Recorded data.
====
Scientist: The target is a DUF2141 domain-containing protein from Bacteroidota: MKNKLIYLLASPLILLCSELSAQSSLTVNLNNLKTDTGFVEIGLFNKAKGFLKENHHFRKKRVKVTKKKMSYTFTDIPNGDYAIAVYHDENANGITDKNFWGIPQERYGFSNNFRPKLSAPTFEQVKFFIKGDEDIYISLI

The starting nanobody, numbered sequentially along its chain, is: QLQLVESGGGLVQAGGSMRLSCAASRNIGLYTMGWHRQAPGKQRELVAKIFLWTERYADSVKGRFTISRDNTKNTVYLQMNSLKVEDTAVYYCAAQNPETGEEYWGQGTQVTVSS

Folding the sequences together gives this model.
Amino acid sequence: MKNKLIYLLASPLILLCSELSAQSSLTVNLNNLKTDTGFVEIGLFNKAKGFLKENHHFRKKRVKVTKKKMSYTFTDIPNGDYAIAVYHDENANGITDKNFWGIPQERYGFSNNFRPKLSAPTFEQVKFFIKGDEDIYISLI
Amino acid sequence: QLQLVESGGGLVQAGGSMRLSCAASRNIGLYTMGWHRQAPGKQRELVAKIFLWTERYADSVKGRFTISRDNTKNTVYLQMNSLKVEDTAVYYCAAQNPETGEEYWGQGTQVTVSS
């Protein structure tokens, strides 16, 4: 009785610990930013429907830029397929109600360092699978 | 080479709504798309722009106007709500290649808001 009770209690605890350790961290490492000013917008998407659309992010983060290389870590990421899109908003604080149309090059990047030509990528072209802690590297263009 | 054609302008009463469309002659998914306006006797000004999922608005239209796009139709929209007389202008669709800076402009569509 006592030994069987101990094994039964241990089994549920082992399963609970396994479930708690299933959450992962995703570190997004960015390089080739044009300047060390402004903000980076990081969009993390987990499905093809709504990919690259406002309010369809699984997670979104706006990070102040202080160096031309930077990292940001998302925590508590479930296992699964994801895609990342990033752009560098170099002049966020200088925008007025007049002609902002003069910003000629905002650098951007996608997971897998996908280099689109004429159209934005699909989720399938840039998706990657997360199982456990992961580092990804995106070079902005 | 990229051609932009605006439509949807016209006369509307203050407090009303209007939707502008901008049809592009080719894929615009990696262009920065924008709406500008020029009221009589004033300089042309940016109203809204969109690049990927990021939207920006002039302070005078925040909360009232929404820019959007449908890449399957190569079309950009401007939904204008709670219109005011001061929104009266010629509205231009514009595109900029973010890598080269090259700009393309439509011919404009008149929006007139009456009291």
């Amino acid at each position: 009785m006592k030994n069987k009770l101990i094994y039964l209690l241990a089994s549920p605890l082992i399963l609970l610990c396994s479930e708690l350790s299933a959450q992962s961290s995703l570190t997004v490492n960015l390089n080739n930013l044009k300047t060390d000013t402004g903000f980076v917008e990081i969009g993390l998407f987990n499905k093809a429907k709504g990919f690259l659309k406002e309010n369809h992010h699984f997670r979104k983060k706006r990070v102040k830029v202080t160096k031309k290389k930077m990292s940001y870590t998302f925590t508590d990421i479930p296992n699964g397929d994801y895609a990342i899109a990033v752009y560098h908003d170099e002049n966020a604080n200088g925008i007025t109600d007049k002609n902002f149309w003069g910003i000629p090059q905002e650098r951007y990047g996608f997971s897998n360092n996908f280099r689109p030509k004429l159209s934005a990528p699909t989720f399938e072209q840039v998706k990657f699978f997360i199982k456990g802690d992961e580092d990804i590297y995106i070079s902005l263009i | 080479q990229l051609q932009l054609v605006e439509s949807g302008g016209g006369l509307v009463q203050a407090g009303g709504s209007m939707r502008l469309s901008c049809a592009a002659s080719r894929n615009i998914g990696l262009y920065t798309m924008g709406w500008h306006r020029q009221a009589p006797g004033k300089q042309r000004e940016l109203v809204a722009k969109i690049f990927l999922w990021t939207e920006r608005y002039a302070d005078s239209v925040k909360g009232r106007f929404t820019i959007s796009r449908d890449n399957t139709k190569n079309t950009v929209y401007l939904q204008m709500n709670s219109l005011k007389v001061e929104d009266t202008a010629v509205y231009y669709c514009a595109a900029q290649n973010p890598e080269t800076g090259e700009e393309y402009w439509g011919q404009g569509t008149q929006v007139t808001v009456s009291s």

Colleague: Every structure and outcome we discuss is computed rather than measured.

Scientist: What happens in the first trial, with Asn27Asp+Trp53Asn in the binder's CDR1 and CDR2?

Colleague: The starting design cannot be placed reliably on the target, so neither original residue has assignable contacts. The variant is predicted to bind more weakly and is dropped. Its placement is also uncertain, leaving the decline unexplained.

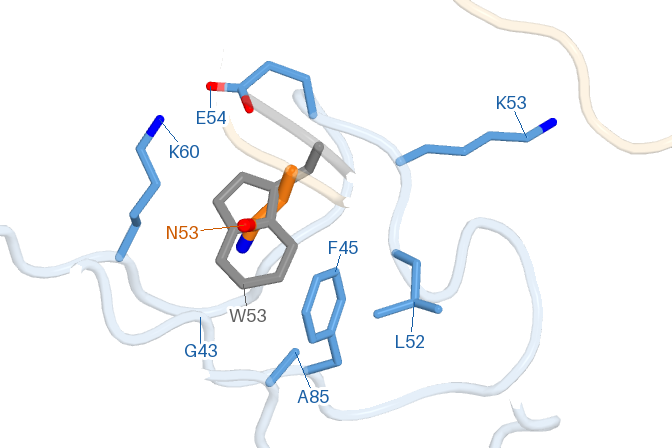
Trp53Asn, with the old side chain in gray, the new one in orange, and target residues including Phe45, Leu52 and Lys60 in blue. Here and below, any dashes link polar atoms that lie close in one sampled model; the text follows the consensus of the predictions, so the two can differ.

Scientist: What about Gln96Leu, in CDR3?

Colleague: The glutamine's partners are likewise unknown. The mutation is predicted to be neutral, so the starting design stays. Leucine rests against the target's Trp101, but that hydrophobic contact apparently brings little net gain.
====
Exercise objective. When a line of the records has the word "MKNKLIYLLASPLILLCSELSAQSSLTVNLNNLKTDTGFVEIGLFNKAKGFLKENHHFRKKRVKVTKKKMSYTFTDIPNGDYAIAVYHDENANGITDKNFWGIPQERYGFSNNFRPKLSAPTFEQVKFFIKGDEDIYISLI", pick it out and copy it.

Problem solution.
Scientist: The target is a DUF2141 domain-containing protein from Bacteroidota: MKNKLIYLLASPLILLCSELSAQSSLTVNLNNLKTDTGFVEIGLFNKAKGFLKENHHFRKKRVKVTKKKMSYTFTDIPNGDYAIAVYHDENANGITDKNFWGIPQERYGFSNNFRPKLSAPTFEQVKFFIKGDEDIYISLI
Amino acid sequence: MKNKLIYLLASPLILLCSELSAQSSLTVNLNNLKTDTGFVEIGLFNKAKGFLKENHHFRKKRVKVTKKKMSYTFTDIPNGDYAIAVYHDENANGITDKNFWGIPQERYGFSNNFRPKLSAPTFEQVKFFIKGDEDIYISLI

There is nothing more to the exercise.